Nos últimos anos o debate sobre a questão da diversidade, no âmbito da sociedade, ganhou bastante relevância pública, tanto nos ambientes políticos, quanto sociais em nosso país. Do ponto de vista da etimologia, a palavra diversidade deriva do latim (diversitas, atis) e significa “diferença, variedade, mudança, alteração”. 

Entretanto, o argumento favorável à existência de uma sociedade plural, que preconiza uma igualdade de todos em meio às diferenças, não se limita apenas à questão do respeito à diversidade. Em síntese: não basta reconhecer a existência de uma diversidade entre as pessoas, é preciso que a mesma sociedade, ao mesmo tempo, promova a inclusão de grupos de pessoas que, pela ausência de respeito ou compreensão às diferenças, se tornam minorizados ou sub-representados. 

Entre as mais variadas pautas que circunda o tema da diversidade, podemos destacar: a necessidade de mais mulheres nos espaços de liderança, considerando que 51% da população brasileira é composta por mulheres, a questão racial, tendo em vista que 54% do povo brasileiro é negro. Uma outra pauta corresponde ao respeito à diversidade social, liderada pelo movimento LGBTQIA+ e, por fim, o respeito à diversidade, também tem sido pautado pelas pessoas com deficiência ou (PCDs). 

Em face das pautas supracitadas surgem os mais variados argumentos, contrários ou favoráveis ao tema da diversidade social. Percebe-se, entretanto, que muitas vezes o debate que envolve o tema da diversidade social não chega a um consenso e as partes envolvidas no discurso político ou social partem para argumentos de autoridade. 

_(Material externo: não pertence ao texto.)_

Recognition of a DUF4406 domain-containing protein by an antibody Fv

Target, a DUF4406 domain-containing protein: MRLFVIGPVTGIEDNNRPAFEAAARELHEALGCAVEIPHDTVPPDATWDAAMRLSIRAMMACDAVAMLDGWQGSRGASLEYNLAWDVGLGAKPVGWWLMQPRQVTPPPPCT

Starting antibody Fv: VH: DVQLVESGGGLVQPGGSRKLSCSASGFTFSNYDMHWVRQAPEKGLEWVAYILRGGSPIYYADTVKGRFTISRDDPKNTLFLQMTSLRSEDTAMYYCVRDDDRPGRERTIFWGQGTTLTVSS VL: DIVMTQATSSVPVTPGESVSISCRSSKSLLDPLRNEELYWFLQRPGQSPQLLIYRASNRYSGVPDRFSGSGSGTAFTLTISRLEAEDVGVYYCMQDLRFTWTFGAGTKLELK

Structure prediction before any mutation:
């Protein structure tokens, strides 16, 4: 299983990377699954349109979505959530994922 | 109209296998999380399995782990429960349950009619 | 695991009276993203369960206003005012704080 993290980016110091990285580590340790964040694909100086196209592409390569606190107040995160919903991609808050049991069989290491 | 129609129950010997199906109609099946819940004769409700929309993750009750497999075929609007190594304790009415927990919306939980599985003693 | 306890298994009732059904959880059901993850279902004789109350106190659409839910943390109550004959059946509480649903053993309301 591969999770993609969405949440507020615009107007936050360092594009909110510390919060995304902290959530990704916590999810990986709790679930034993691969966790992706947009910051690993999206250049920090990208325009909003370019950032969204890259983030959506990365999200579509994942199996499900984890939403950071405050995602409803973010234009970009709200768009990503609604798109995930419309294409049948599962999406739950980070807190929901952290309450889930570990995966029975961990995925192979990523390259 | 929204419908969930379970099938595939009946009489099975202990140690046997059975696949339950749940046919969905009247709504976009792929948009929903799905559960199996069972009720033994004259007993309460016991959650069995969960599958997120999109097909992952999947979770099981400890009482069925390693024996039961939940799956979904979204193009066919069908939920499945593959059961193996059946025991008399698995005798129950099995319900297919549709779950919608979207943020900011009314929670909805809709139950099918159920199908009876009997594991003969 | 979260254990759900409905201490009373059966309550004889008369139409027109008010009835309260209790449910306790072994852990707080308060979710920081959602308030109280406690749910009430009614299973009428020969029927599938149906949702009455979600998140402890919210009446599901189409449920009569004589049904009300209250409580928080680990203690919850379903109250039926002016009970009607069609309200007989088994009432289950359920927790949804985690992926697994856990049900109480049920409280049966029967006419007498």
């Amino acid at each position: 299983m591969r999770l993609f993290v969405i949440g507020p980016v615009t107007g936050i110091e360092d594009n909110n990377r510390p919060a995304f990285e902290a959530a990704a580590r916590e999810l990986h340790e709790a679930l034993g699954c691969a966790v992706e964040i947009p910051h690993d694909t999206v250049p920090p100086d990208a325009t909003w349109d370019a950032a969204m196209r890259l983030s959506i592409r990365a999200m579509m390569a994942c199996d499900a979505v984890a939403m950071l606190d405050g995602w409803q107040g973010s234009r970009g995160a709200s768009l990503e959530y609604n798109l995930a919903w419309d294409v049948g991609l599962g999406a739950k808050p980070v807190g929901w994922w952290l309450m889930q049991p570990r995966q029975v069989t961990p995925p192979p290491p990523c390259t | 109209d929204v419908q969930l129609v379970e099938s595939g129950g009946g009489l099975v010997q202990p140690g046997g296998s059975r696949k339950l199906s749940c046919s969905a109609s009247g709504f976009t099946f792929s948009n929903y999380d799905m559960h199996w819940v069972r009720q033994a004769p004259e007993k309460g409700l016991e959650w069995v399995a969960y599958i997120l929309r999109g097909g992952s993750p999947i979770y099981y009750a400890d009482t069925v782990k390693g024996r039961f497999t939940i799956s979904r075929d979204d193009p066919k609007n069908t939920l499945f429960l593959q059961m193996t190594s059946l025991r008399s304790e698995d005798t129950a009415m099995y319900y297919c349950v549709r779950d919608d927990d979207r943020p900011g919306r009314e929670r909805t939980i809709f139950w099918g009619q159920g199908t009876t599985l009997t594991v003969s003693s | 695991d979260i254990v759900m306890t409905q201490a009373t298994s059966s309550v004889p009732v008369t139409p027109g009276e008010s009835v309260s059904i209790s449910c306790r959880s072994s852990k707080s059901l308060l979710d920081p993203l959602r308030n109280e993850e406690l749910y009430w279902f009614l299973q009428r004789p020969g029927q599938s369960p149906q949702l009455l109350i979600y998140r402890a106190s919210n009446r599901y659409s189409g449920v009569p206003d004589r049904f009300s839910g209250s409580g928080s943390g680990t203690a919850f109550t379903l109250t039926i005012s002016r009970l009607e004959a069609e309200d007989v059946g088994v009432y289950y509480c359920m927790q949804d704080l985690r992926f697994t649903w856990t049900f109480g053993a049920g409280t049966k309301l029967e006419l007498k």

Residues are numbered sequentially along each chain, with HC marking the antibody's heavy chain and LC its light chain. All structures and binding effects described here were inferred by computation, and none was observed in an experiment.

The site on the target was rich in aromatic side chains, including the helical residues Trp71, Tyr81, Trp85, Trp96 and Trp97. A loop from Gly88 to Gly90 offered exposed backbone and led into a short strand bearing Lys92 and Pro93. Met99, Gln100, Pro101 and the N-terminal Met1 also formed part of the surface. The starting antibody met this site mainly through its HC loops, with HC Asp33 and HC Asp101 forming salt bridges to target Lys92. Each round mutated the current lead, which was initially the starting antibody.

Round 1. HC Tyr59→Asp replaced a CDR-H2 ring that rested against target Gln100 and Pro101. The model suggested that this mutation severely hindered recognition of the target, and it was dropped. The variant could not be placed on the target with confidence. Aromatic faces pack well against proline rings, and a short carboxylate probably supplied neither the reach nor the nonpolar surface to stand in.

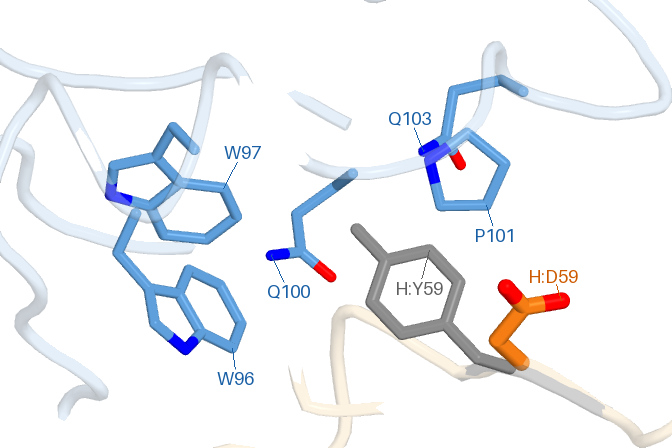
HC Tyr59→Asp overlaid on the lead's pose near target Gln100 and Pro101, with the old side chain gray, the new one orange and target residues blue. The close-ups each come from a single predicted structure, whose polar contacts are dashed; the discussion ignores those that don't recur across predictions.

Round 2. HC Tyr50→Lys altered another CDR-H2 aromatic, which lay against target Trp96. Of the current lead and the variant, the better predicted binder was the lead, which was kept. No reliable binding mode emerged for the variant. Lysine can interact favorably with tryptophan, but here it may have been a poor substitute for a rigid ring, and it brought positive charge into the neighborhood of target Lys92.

Ocorre que o respeito à diversidade e à defesa de uma inclusão social de grupos minorizados ou sub-representados é um discurso que decorre de um imperativo de natureza ética, valendo-se aqui das máximas de Kant. Ou seja, por mais que uma pessoa possua uma posição política ou religiosa, bem delineada e solidificada em seus padrões morais, ela jamais poderá marginalizar uma outra pessoa em razão de sua opção sexual, por exemplo. É que a Ética, enquanto ciência que baliza os preceitos morais, não suporta esse tipo de discriminação entre os seres humanos, conforme ensina Sánchez Vásquez. 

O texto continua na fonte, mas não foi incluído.